People, Places and Things can be hard to avoid.

They make up pretty much every tangible aspect of the human experience. So when, on a journey through alcohol and drug rehabilitation, the patient is reminded to be wary of such things, it may seem as arbitrary as asking them to avoid death, taxes or Justin Bieber.

We’d all love to circumvent them but their omnipresence means it’s just not possible. More succinctly though the phrase reminds that we have no power over these absolutes – neither can we control or predict them and as a result we must concentrate primarily on our own behaviour and avoid internalising factors beyond our jurisdiction.

As we follow Emma, a chewed up and spat out actor with multiple personas, on her journey through rehab and recovery, we learn how difficult it can be to change when the world and its people refuse to do the same. Emma sees the People, Places and Things in her life to be conspiring against her and we join her on a comedown of epic proportions from her hedonistic abandon, a cheeky line and a smoke in the rehab reception a none too subtle declaration of her jilted state of body and soul. Lisa Dwyer Hogg’s masterly depiction of Emma delicately treads the line between scorn and sympathy as her resentments and preconceptions spew out during an opening half hour where she desperately attempts to shoot holes in her diagnosis as an alcoholic drug addict.

So spectacular is the writing of Duncan MacMillan that the hilarity and desperation of the situation sit together, existing alongside one another without one disrupting the other and we spend the majority of the play examining Emma’s denial, her withdrawal and her failure to associate herself with her addiction.

With all manner of technical and narrative devices, MacMillan weaves Emma’s story through group therapy, time in isolation and one on one conversations with her therapist, the result being the realisation that Emma is a tragically sick and wounded individual. Again, the gifted performance of Hogg must be alluded to, its frenetic gallows humour only allowed to prosper due to chinks of intense vulnerability.

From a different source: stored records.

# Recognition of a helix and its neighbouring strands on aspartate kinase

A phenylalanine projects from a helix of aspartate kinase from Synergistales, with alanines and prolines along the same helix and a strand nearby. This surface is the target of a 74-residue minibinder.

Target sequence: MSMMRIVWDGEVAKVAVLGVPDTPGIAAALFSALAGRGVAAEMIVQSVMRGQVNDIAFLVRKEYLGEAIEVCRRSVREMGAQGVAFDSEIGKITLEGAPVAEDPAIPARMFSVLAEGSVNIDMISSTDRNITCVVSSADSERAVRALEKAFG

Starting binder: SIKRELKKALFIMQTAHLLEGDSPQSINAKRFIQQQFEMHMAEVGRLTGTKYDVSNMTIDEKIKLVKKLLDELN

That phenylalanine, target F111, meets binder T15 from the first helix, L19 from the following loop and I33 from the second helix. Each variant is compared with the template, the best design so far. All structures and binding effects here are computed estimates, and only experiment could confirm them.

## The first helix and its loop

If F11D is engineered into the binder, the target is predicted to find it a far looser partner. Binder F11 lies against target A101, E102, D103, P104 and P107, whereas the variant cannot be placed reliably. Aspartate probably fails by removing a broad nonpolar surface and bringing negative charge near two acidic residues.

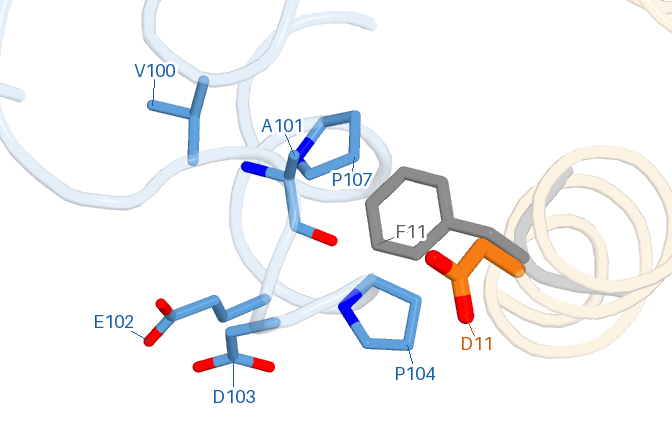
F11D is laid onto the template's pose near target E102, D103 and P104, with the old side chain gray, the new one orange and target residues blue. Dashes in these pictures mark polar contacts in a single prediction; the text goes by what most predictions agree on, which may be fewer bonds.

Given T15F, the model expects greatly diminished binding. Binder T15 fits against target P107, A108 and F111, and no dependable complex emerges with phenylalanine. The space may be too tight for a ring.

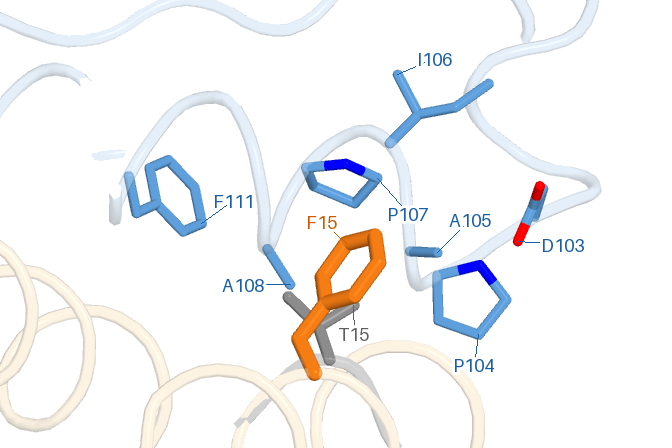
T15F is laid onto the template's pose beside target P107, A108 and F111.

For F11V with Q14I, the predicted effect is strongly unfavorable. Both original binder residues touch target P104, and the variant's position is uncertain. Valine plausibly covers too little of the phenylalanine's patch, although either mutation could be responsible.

At times the group therapy can seem a little overly stage school, each uniquely messed up character taking turns to give a monologue which all too reductively sums up their troubled backstory. Instead of building a fuller view of Emma, our main concern, we find ourselves negotiating a whole host of other patients’ plights, none given the time to allow their tragic circumstances to truly hit their mark. The play can seem at times dangerously close to veering into a canyon of self pity and indignation.

For most of this time Emma makes little or no progress and we wonder at MacMillan’s climatic conclusion if she has really made any headway at all. Thankfully Hogg’s performance is enough to keep the audience engaged; her tantalisingly provocative and unabashedly stubborn stance keeps things light and dark in equal measure.

More than just a story of an addict, MacMillan has created a piece of work that asks deep rooted questions about our society and the coping mechanisms we all use to survive in a world which often seems confusing and unsettling. Emma’s story seems less a tale of how we recover, but rather how issues such as perceived societal scrutiny, our desire to be ‘a success’ and dealing with grief can tear us apart from the inside out. People, Places and Things suggests that none of us are honest enough with ourselves or the people around us. The brilliance of MacMillan’s writing is that he always asks us to examine our own worlds and so often finds us all to be wanting.